After the age of 50, you are closer to retirement than ever before so getting serious about securing your financial future should be at the top of your To-Do List! Since most Americans retire by age 63, many financial experts agree that being in your 50’s actually places you in the homestretch of your retirement savings journey. So now is the ideal time to get your financial picture in order for retirement and here are some tips to help get you there:

  • Play catch-up with your 401(k). The maximum contribution limit for 401(k) accounts in 2018 is rising to $18,500 for elective contributions, up from $18,000 in 2017. Elective contributions are money you choose to have withheld from your paycheck and invested for retirement.  For older workers 50 and up, additional catch-up contributions are permitted. Catch up contributions are additional elective contributions older workers can make on top of the $18,500 every eligible worker can invest. In 2017, older workers were allowed to make catch-up contributions of $6,000.  This amount did not increase in 2018, so workers 60 and over will be allowed to contribute a maximum of $24,500 in elective contributions in 2018, compared with $24,000 in 2017.
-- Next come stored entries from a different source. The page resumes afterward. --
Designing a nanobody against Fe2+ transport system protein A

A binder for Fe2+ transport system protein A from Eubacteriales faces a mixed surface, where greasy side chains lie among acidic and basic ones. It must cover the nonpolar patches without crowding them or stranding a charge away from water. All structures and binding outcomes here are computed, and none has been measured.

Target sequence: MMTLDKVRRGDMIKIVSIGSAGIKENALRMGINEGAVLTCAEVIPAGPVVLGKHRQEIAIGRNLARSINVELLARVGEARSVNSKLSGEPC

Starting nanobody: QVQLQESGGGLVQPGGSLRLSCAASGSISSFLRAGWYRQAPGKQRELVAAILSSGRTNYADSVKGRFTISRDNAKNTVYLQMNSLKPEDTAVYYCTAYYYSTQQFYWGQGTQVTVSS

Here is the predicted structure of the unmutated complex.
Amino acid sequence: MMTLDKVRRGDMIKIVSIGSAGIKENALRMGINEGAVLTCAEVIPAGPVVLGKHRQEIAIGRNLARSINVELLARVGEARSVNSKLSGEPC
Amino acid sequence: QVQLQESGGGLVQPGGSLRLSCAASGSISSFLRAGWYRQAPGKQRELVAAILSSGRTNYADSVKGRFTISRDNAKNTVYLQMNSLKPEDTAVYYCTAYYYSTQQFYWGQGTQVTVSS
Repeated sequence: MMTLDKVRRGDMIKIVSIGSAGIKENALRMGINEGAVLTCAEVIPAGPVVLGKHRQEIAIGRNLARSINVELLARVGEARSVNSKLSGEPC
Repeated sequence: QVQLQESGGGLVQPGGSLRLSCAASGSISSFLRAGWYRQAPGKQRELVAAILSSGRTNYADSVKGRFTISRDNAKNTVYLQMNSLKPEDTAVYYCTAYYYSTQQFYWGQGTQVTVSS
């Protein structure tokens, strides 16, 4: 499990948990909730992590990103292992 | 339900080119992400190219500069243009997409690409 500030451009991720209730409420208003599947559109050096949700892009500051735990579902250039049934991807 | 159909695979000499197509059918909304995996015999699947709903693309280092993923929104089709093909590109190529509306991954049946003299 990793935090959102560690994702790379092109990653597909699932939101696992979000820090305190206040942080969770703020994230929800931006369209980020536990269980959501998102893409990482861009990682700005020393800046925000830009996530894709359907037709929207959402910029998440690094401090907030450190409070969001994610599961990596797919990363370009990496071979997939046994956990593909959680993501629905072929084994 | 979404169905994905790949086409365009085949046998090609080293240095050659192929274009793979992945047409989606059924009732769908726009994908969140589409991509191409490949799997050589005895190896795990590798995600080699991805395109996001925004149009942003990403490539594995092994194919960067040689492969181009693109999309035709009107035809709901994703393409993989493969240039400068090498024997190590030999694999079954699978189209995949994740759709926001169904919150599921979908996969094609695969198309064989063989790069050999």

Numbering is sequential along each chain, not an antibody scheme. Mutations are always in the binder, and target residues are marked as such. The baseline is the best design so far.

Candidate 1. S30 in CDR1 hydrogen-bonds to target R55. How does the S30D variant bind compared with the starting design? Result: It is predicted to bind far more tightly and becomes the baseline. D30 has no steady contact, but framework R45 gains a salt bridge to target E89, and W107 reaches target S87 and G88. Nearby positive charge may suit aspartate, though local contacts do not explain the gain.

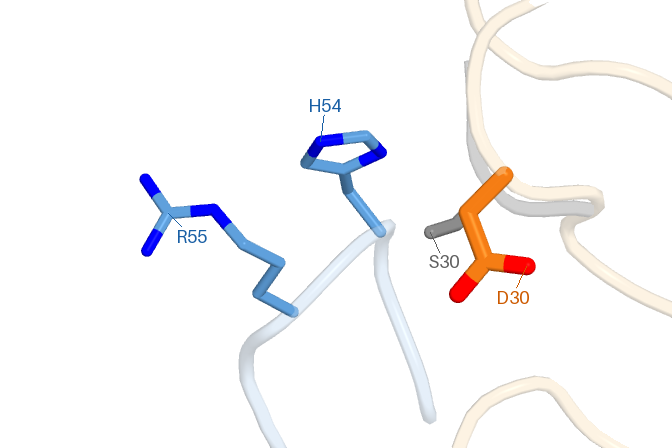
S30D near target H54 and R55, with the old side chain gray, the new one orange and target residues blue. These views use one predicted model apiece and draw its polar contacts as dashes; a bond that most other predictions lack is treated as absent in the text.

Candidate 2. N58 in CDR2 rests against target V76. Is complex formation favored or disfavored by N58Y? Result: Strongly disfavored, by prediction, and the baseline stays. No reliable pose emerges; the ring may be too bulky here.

  • Pay off your mortgage. If your retirement savings picture is just right and you’ve gotten rid of high-interest debt then consider paying off your mortgage. You might be able to save a considerable amount in interest payments.
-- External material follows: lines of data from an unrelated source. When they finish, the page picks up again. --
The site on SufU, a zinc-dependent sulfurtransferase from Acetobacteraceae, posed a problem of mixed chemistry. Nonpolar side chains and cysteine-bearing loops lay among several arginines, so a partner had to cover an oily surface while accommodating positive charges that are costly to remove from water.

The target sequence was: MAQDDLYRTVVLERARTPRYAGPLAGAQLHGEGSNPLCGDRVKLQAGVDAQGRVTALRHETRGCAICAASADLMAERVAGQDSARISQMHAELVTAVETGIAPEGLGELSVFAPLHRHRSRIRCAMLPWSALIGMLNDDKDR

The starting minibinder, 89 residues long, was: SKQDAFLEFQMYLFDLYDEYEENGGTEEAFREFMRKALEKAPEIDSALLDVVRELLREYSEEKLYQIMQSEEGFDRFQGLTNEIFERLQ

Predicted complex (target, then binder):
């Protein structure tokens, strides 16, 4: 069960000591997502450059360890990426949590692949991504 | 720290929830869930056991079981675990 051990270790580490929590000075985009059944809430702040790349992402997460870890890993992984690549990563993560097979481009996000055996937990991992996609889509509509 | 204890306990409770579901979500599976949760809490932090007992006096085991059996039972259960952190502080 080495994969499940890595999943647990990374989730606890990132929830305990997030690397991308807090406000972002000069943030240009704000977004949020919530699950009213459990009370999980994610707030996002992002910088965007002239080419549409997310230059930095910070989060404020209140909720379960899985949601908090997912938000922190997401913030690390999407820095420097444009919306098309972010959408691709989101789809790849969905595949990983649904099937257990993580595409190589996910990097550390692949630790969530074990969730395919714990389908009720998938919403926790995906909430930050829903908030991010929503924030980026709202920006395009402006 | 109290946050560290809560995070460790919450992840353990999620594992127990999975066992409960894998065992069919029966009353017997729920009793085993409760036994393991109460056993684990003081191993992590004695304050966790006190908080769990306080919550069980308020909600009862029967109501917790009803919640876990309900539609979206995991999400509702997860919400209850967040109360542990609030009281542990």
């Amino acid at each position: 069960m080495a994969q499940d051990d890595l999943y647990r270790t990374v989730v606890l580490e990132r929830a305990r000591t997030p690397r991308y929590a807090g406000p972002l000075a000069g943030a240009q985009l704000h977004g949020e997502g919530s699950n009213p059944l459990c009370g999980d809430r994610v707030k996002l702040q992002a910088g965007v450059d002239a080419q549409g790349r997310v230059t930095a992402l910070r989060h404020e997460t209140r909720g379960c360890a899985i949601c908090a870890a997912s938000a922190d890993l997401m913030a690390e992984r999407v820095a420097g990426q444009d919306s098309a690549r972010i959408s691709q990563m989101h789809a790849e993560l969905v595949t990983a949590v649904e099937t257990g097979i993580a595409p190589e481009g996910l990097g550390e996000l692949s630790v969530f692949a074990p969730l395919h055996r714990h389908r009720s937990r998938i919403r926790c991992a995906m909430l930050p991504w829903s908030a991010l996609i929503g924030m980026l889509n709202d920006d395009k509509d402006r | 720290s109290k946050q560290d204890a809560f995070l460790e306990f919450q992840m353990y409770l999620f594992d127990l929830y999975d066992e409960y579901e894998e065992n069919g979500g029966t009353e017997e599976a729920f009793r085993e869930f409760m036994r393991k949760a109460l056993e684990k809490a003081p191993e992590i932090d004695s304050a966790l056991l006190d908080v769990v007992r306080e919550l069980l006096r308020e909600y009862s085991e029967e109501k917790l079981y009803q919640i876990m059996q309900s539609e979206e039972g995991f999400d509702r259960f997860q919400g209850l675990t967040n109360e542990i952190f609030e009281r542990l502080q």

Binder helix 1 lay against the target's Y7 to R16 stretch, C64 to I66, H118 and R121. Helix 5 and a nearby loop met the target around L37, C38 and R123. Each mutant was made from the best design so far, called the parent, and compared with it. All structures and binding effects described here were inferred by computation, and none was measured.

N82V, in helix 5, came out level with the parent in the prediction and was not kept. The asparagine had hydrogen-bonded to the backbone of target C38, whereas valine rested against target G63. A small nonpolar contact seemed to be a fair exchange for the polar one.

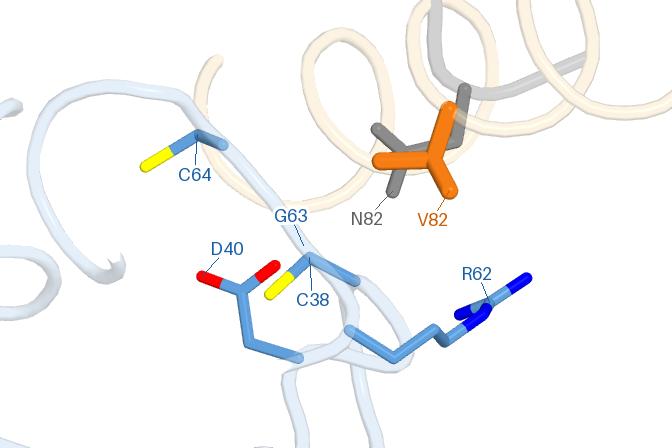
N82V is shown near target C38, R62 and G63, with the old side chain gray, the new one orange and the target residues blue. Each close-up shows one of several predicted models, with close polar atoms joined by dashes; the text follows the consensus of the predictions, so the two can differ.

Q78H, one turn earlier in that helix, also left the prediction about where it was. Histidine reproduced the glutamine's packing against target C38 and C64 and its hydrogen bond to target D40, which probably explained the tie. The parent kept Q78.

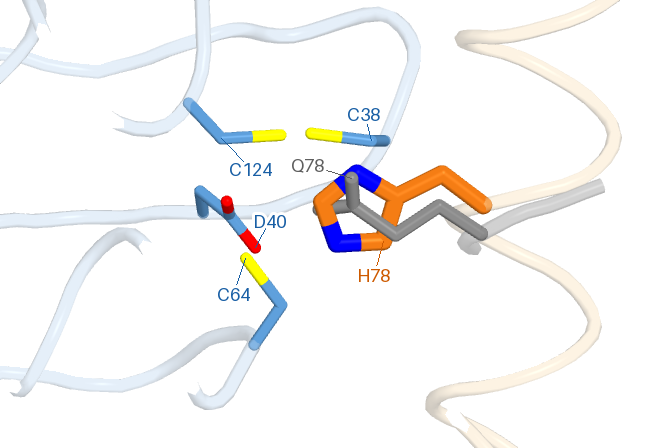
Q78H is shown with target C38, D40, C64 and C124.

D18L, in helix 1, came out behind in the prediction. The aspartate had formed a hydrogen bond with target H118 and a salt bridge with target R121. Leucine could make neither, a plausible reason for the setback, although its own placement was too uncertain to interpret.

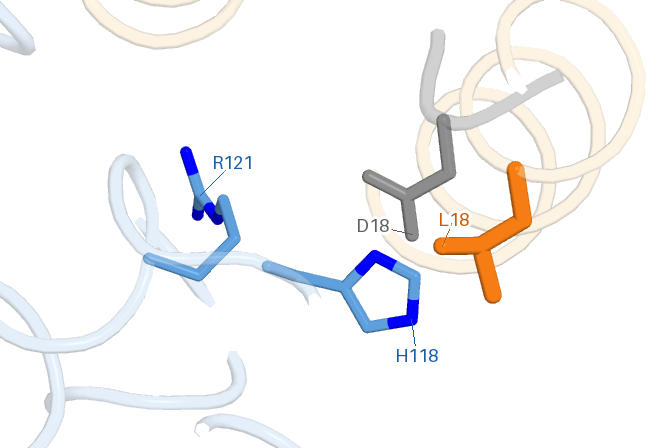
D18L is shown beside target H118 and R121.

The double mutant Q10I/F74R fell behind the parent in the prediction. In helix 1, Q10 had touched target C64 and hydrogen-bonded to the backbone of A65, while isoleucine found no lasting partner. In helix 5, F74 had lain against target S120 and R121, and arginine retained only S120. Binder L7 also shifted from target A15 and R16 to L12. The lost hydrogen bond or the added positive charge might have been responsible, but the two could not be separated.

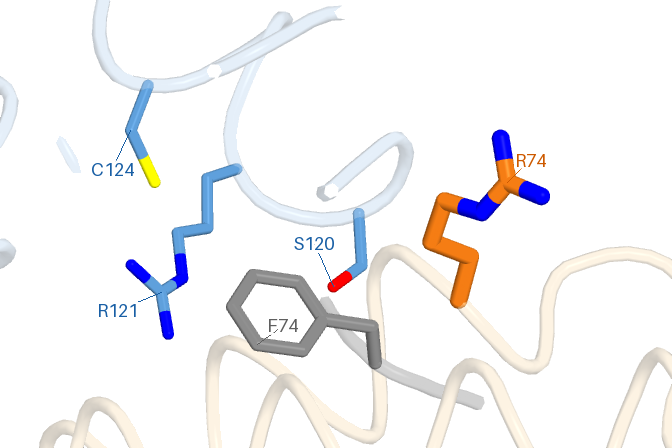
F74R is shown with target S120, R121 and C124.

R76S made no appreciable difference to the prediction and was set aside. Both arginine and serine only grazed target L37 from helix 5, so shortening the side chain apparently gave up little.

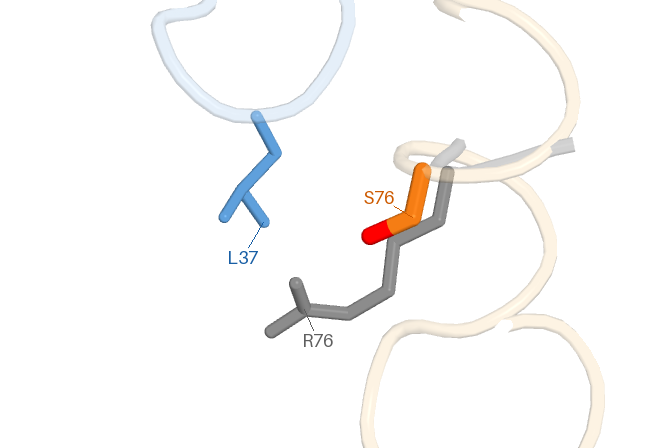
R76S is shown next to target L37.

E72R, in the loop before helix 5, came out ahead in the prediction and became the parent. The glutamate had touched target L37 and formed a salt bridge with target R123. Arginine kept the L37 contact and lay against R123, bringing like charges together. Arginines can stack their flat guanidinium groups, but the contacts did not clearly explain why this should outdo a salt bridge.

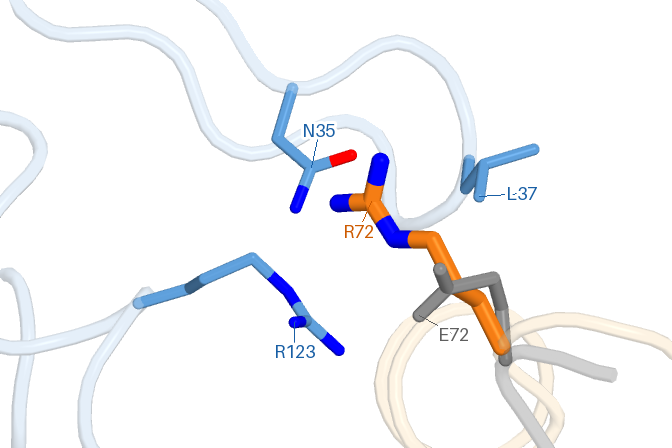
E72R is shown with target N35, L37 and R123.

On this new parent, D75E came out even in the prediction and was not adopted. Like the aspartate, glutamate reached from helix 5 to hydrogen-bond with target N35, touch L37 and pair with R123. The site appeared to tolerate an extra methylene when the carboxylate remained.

  • Think about Long-Term Care. Over half of Americans age 65 and over will need long-term care.  Strike while the iron is hot, now is a good time to begin preparing for it. If you’re thinking of purchasing long-term care insurance, be aware that premiums typically increase as you age. There’s also a greater chance of being turned down completely due to health concerns as you get older.
  • Get rid of your debt. You are approaching retirement which is a financially risky time so don’t even think about buying any more unnecessary ‘stuff’ until you pay off your debts. Keep in mind that debt is an anchor! Some older Americans may even be carrying debt that they don’t have the capacity to pay. Even worse, debt leads some retirees to skip paying for necessary expenses like quality food and medical care. Money experts recommend that older workers prioritize eliminating debt before saving for retirement. Taking on new debt is definitely financial suicide!
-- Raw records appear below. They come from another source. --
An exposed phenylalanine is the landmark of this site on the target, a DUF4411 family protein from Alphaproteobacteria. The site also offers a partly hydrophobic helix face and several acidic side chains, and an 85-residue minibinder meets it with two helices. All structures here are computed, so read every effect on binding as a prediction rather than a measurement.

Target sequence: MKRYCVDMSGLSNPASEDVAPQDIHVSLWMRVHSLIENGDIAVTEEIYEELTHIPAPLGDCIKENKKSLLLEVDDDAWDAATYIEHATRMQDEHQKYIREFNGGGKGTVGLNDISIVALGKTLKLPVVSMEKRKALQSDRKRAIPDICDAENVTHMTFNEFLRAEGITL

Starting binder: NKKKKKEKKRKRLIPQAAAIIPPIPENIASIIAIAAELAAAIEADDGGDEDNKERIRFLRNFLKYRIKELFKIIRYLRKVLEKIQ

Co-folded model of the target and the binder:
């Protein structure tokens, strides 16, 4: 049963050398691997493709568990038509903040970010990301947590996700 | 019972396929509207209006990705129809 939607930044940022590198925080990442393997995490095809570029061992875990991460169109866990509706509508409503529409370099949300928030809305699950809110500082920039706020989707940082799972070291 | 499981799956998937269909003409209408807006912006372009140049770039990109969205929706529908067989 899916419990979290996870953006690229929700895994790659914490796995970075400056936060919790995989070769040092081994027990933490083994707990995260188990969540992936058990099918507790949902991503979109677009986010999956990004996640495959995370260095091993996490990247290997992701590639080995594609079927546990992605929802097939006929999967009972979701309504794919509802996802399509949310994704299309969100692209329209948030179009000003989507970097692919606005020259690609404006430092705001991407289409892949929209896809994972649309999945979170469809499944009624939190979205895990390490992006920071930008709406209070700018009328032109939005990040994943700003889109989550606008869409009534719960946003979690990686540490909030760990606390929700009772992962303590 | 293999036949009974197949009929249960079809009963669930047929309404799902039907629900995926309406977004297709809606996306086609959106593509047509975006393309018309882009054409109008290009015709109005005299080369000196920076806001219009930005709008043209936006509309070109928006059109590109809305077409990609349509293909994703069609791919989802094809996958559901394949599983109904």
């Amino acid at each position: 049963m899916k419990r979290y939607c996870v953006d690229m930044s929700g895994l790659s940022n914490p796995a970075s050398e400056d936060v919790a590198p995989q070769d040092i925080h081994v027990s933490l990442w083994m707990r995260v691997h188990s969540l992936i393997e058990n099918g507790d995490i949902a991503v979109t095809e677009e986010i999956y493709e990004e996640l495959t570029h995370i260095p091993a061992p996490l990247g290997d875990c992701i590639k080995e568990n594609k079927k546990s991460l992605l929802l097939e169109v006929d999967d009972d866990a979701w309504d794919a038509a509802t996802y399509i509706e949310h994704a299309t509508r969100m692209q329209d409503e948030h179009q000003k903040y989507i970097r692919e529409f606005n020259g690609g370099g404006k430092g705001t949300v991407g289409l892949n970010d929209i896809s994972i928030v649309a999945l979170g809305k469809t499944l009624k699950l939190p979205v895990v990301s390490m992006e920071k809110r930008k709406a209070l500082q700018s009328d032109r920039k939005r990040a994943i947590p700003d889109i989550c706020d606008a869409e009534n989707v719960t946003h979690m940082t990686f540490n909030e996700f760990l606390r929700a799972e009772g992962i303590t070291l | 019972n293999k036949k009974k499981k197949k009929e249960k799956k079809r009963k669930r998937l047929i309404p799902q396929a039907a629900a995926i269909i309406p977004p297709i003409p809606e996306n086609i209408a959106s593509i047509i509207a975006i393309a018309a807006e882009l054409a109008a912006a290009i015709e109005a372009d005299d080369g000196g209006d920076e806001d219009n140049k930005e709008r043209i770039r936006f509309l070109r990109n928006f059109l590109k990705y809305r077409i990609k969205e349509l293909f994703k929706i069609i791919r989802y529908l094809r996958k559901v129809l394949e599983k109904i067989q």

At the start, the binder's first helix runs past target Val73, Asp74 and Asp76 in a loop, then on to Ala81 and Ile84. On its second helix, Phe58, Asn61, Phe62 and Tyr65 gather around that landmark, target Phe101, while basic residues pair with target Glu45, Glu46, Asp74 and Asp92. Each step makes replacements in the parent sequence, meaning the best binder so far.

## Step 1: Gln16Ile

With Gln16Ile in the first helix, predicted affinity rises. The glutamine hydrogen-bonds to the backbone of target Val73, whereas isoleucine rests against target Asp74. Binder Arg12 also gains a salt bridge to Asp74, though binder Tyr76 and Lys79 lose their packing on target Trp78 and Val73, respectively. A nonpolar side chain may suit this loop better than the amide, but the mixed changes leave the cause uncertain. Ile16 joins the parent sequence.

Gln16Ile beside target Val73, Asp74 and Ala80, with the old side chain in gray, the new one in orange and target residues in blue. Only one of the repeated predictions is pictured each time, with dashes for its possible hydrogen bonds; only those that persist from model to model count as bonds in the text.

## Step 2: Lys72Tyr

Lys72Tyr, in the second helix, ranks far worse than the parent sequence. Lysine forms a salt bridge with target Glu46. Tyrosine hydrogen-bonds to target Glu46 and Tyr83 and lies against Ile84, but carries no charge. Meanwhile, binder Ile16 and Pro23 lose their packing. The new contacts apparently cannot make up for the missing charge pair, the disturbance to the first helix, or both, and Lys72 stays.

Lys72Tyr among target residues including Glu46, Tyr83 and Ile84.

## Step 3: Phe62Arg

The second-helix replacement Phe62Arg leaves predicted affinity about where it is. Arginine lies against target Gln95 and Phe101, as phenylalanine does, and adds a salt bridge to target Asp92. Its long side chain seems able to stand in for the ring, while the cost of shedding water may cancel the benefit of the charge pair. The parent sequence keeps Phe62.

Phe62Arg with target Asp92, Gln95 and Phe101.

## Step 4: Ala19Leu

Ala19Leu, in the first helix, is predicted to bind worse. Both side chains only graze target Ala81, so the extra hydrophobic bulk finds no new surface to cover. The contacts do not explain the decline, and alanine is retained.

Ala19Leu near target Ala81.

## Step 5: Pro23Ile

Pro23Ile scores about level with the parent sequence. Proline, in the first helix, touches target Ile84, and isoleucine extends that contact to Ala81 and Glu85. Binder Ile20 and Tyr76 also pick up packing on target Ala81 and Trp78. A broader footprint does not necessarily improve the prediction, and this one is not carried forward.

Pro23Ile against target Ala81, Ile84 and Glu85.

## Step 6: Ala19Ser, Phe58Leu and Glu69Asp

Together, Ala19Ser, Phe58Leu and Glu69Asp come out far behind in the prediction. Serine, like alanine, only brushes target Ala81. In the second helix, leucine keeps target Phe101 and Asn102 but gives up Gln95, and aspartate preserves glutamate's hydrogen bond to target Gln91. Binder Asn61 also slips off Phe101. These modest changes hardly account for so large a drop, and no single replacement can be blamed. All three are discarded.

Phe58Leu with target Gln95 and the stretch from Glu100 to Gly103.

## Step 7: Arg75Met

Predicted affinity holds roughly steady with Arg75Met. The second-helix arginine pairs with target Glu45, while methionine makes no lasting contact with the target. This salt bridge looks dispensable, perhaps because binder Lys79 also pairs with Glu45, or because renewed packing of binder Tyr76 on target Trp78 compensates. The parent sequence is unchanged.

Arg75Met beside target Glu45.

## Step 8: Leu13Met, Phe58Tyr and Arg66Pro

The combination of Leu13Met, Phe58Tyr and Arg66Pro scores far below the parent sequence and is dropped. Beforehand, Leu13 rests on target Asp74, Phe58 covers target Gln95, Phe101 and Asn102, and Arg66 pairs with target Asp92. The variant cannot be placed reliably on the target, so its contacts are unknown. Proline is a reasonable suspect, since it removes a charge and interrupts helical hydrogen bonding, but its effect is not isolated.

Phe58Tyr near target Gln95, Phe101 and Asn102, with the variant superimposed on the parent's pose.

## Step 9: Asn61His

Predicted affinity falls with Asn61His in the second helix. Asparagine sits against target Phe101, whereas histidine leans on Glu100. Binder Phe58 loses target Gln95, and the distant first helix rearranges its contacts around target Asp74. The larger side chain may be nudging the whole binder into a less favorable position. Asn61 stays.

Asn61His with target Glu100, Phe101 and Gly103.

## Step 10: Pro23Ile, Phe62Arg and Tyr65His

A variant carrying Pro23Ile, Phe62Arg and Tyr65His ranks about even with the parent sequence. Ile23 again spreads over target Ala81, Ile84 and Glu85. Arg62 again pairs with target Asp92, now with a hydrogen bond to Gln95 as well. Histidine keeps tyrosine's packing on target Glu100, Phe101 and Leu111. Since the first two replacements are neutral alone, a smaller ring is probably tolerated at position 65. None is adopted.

  • Work longer. Working a few years longer than average will eliminate the debt that reduces the need for cash during retirement. Second, working longer also allows seniors to delay taking Social Security benefits. When you reach full retirement age, you’re eligible to collect 100% of your earned Social Security retirement benefits. You may receive retirement benefits early, but the size of your monthly payments will be reduced.
  • Stop supporting adult children! If you’re in debt you may need to stop supporting children who should be out making a living for themselves. Sure, wanting to help your struggling child is natural but it could put you in a financial bind.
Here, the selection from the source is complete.